Moefti berkata, kekhawatiran Gaprindo yang paling besar adalah kalau target baru ini nantinya dijadikan dasar penetapan target cukai 2017. Sebab, jika target naik terlalu tinggi, ia khawatir Pemerintah akan mengerek tarif cukai semakin tinggi supaya target tercapai.
"Ini tentu saja akan makin menyulitkan industri. Seharusnya tidak perlu ada kenaikan target penerimaan cukai rokok di RAPBNP 2016 ini.”
Pernyataan senada disampaikan Sekjen Gabungan Perserikatan Pabrik Rokok Indonesia (GAPPRI), Hasan Aoni Aziz. Ia berkata adanya optimisme kenaikan di Januari sampai Mei 2016 harus disikapi bijak.
Menurut dia, jangan sampai kenaikan ini mengubah tarif. "Ini justru yang akan berbahaya," kata dia menjelaskan.
Bila kenaikan tarif dilakukan oleh pemerintah, akan terjadi penurunan daya beli. Akibatnya industri akan terkena dampaknya. "Semua tentu sudah tahu kalau industri kena imbas, banyak yang akan dirugikan," katanya.
Untuk itu Hasan mewanti-wanti agar melihat masalah kenaikan cukai ini dengan jernih. Industri harus dilihat sebagai bagian utama yang terkena dampak dari kebijakan tersebut.
"Walaupun katanya kenaikan target tidak akan mengubah tarif cukai tahun ini, target ini tentu akan jadi acuan kebijakan tahun depan.

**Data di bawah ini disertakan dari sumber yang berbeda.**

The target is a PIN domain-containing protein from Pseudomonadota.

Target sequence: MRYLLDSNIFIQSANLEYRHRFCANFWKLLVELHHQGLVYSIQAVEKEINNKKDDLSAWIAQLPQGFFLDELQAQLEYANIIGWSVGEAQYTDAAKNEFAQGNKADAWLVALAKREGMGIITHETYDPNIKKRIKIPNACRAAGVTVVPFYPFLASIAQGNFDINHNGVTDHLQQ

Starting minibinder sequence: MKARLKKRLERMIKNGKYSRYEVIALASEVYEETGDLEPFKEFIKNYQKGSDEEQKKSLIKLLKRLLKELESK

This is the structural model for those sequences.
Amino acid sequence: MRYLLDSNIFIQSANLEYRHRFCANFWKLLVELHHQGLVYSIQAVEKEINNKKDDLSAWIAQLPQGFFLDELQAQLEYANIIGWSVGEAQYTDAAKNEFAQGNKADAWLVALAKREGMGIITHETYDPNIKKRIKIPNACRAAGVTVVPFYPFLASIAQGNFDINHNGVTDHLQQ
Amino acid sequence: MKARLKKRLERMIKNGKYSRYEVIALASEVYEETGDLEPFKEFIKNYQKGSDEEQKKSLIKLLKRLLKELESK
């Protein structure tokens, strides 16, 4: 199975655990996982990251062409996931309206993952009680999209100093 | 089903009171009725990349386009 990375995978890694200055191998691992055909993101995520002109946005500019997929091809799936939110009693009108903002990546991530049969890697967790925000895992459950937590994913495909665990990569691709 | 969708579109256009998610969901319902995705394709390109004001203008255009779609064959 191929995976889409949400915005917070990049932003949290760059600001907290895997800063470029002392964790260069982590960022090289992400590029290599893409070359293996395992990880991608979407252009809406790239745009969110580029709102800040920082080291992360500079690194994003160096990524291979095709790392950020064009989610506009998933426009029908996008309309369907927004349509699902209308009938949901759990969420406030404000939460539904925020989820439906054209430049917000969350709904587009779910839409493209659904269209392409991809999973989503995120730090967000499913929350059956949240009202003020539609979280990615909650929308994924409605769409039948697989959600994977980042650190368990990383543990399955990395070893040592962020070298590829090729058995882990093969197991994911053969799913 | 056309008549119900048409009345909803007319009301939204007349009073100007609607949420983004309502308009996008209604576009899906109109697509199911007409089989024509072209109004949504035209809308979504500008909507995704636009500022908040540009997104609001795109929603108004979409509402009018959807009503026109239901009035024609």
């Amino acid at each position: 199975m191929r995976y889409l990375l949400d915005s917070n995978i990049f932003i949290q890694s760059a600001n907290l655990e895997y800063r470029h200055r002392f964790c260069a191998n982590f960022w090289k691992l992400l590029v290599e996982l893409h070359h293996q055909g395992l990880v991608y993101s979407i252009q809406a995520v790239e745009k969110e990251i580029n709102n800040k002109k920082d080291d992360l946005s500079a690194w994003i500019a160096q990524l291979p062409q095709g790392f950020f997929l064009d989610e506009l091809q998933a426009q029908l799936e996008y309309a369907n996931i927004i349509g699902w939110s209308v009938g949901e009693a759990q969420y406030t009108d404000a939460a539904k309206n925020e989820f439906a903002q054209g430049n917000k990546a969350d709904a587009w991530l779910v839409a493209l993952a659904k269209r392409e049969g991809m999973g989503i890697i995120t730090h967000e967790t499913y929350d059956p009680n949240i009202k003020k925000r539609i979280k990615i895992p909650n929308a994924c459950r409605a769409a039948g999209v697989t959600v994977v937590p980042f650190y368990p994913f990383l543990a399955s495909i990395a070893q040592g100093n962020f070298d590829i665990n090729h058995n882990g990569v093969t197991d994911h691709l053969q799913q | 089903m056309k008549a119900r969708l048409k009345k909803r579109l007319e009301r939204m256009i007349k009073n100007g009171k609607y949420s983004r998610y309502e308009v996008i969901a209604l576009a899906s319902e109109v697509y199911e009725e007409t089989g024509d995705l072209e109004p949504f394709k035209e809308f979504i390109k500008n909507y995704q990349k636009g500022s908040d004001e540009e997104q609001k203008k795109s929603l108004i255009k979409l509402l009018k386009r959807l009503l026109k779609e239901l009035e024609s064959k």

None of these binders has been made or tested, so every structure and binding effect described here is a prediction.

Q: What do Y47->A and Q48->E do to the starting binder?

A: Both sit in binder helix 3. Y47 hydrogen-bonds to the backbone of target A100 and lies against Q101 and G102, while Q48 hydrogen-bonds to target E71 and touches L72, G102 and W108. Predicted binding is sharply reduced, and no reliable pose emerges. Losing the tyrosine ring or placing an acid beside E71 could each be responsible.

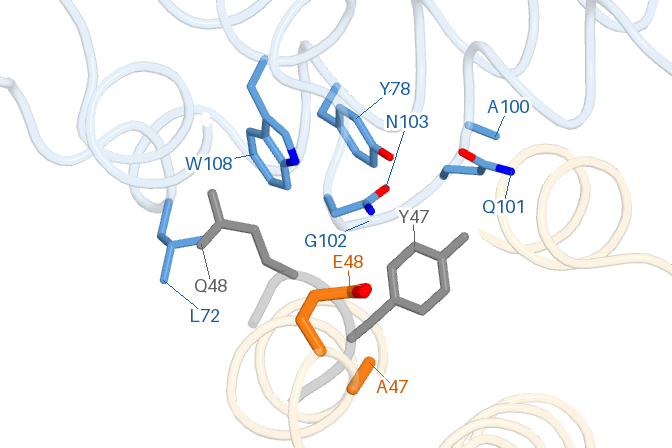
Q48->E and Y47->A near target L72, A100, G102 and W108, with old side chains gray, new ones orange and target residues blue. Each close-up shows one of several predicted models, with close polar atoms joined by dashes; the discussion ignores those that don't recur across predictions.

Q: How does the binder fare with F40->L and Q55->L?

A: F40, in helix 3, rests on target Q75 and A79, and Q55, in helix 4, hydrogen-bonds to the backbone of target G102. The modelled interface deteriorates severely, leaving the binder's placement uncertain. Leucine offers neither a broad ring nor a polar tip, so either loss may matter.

Jangan cuma melihat tahun ini saja, tapi perlu dipikirkan secara matang keberlanjutan kebijakan cukai ke depannya," ucap Hasan.
Pembahasan RAPBNP 2016 akan berlangsung di Badan Anggaran DPR RI. Meskipun Nota Keuangan RAPBNP 2016 sudah keluar, belum ada jadwal pasti kapan DPR dan Pemerintah akan membahas hal ini.
Mengenai usulan pemerintah tentang kenaikan target penerimaan cukai rokok di RAPBNP 2016, anggota Komisi XI DPR RI Willgo Zainar mengatakan, target penerimaan mengalami Shortfall maka pemerintah mencoba mencari solusi tercepat sebagai bantal fiscal 2016 lewat beberapa program, salah satunya tax amnesty yang salah satunya di bahas bersama di DPR saat ini.
"Tujuannya diharapkan Rp 165 triliun masuk ke pendapatan negara. Selain itu juga rencana menaikkan cukai rokok Rp 1,9 triliun," katanya.
Wilgo menambahkan, dari sisi pendapatan negara tentu sah-sah saja bagi negara untuk menjaring pajak dan cukai sebanyak banyak dari WP perusahaan maupun perorangan.
Namun begitu, untuk rencana kenaikan cukai rokok sekitar Rp 1,9 triliun ini perlu dikaji lebih komprehensif. Apakah akan berdampak pada tenaga kerja, pertumbuhan, dan cukai itu sendiri. Karena filosofi cukai adalah pembatasan bukan pendapatan.
"Saya kira hal tersebut perlu menjadi bahan pertimbangan, agar jangan sampai kebijakan di bidang perpajakan dan cukai ini menjadi crowding out pada perekonomian kita yang masih dalam kondisi belum baik dan stabil," tutupnya.